- [TASK REQUIREMENTS] If a line in the records contains the string "MSEDEEALANIYIAFRLLALVVEDDEVIAAVYRTLRKLARKYFDSFEEFEEAVEERFKELNNGGETEEFIKDMEKEFERKYRDLFRRVEEEE", show that line.

[AVAILABLE DATA — start]

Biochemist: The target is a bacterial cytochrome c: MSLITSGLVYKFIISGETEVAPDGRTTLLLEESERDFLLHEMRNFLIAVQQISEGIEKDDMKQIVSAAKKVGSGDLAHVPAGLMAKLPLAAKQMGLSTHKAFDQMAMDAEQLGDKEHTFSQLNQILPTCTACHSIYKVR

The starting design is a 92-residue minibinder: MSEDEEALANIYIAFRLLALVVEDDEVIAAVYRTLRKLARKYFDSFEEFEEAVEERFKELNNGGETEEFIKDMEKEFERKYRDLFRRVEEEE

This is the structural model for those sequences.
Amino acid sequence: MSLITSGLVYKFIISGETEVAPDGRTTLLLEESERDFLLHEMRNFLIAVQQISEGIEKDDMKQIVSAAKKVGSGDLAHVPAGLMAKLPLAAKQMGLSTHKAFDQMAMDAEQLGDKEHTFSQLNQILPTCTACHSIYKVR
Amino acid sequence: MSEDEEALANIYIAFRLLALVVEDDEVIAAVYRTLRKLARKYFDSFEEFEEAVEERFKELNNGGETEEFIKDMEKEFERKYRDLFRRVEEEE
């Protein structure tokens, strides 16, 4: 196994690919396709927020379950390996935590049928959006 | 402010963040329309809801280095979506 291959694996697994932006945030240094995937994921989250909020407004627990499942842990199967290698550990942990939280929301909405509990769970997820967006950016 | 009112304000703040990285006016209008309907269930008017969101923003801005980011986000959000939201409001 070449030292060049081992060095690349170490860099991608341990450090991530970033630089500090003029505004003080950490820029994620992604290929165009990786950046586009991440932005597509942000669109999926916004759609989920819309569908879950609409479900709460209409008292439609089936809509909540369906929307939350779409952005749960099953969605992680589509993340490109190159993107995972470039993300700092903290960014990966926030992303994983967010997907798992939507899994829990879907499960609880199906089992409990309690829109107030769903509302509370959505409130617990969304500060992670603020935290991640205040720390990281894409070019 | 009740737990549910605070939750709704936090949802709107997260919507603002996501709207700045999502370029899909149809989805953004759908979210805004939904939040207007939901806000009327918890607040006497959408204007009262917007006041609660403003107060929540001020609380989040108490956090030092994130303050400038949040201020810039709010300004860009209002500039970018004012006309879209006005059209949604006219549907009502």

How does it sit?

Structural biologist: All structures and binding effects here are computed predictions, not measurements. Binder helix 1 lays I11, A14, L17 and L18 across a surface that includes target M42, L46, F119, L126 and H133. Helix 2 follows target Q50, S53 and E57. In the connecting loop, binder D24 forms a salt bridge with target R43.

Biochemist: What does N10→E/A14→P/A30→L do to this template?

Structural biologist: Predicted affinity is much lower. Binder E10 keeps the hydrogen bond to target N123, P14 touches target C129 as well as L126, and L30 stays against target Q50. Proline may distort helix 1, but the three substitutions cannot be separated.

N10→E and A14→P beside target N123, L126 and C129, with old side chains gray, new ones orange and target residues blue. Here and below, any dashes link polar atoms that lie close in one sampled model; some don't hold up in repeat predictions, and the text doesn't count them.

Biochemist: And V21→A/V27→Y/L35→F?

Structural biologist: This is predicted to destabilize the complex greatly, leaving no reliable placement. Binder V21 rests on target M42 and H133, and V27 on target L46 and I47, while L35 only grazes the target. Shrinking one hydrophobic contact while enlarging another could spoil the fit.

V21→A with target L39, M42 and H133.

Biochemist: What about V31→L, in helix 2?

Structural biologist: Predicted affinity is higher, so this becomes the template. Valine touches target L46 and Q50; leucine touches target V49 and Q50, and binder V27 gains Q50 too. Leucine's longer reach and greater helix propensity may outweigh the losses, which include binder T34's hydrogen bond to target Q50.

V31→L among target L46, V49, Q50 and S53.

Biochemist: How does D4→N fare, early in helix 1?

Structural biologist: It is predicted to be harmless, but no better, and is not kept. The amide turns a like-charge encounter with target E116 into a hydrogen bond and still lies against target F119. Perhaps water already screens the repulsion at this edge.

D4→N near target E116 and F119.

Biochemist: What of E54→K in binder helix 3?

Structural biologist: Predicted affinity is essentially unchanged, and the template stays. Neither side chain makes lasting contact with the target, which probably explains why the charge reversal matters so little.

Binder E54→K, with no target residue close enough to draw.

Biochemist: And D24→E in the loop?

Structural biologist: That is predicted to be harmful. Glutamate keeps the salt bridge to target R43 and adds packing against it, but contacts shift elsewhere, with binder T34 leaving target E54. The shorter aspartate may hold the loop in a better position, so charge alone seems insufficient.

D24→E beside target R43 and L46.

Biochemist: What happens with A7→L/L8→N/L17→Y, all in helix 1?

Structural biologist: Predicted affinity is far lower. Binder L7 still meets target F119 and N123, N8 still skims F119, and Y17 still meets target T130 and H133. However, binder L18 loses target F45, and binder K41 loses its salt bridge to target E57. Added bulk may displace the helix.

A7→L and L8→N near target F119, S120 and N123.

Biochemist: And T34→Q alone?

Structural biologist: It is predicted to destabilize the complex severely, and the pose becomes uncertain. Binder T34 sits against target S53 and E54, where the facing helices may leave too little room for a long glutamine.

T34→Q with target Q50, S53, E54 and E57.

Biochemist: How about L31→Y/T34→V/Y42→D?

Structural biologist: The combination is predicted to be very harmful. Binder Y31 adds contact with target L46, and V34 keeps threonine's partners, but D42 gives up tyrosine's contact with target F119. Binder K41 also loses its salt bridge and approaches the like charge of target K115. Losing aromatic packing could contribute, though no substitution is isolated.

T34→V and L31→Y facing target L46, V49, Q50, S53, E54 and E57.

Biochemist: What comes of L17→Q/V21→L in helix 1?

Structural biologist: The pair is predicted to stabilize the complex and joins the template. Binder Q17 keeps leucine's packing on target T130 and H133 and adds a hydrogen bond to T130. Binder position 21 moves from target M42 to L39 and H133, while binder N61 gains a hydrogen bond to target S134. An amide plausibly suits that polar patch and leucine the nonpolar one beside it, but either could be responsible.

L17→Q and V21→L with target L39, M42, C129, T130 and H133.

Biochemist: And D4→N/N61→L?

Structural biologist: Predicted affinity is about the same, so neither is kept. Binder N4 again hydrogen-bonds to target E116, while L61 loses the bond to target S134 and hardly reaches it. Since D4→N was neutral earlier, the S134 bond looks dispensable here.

[AVAILABLE DATA — finish]
[AVAILABLE DATA — start]

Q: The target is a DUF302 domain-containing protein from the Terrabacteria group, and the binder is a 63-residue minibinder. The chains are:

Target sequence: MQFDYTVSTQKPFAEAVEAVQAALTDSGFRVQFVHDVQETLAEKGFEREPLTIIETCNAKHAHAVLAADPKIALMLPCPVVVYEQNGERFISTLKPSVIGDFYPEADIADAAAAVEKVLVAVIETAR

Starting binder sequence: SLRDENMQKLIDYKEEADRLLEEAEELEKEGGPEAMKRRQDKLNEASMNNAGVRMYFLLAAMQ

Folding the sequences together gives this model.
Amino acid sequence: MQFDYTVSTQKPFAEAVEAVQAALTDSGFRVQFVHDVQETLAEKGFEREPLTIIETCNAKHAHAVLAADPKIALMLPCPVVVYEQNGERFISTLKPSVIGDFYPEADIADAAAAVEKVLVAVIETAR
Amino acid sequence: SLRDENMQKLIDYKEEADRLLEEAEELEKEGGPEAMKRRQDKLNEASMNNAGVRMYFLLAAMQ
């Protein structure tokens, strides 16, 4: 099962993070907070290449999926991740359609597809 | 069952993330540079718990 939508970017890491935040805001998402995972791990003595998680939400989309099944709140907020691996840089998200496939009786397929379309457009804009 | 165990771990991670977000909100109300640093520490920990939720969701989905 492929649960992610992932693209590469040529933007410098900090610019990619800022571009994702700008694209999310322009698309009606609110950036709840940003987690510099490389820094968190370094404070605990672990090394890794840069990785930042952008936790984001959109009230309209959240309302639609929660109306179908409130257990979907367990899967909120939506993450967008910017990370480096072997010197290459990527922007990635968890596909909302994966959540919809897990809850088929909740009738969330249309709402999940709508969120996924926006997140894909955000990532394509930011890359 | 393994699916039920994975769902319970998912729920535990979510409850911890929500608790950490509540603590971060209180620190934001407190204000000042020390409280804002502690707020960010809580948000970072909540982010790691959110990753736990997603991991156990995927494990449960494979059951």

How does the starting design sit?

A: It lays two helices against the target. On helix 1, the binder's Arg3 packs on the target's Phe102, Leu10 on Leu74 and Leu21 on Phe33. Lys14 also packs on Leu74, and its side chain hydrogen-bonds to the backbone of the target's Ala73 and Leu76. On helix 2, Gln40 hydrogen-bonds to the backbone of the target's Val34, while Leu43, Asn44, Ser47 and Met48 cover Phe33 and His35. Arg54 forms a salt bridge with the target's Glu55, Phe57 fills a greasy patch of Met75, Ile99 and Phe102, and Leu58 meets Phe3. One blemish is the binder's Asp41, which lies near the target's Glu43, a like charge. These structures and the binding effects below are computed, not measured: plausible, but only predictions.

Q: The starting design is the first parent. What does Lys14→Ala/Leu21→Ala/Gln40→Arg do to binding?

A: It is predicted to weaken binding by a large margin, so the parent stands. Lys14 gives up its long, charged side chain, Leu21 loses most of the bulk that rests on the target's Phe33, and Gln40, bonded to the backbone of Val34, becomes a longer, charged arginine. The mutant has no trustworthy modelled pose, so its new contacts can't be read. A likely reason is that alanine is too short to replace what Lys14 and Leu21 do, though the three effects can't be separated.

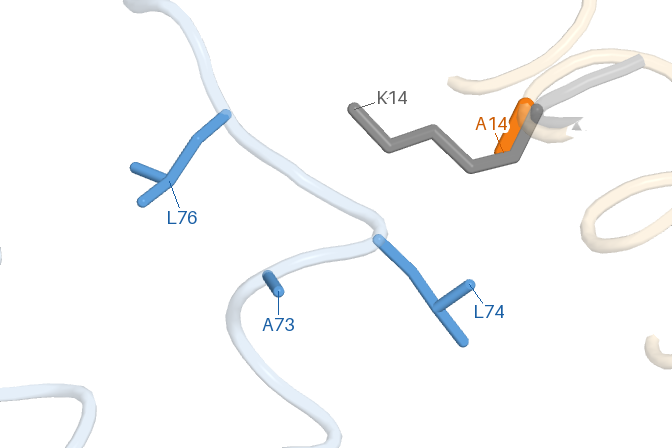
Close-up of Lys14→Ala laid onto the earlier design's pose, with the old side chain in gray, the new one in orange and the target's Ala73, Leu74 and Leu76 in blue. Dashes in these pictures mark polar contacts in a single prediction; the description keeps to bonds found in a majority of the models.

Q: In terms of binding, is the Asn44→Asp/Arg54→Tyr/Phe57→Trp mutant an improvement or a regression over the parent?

[AVAILABLE DATA — finish]

- [OUTPUT OF THE TASK]
The starting design is a 92-residue minibinder: MSEDEEALANIYIAFRLLALVVEDDEVIAAVYRTLRKLARKYFDSFEEFEEAVEERFKELNNGGETEEFIKDMEKEFERKYRDLFRRVEEEE
Amino acid sequence: MSEDEEALANIYIAFRLLALVVEDDEVIAAVYRTLRKLARKYFDSFEEFEEAVEERFKELNNGGETEEFIKDMEKEFERKYRDLFRRVEEEE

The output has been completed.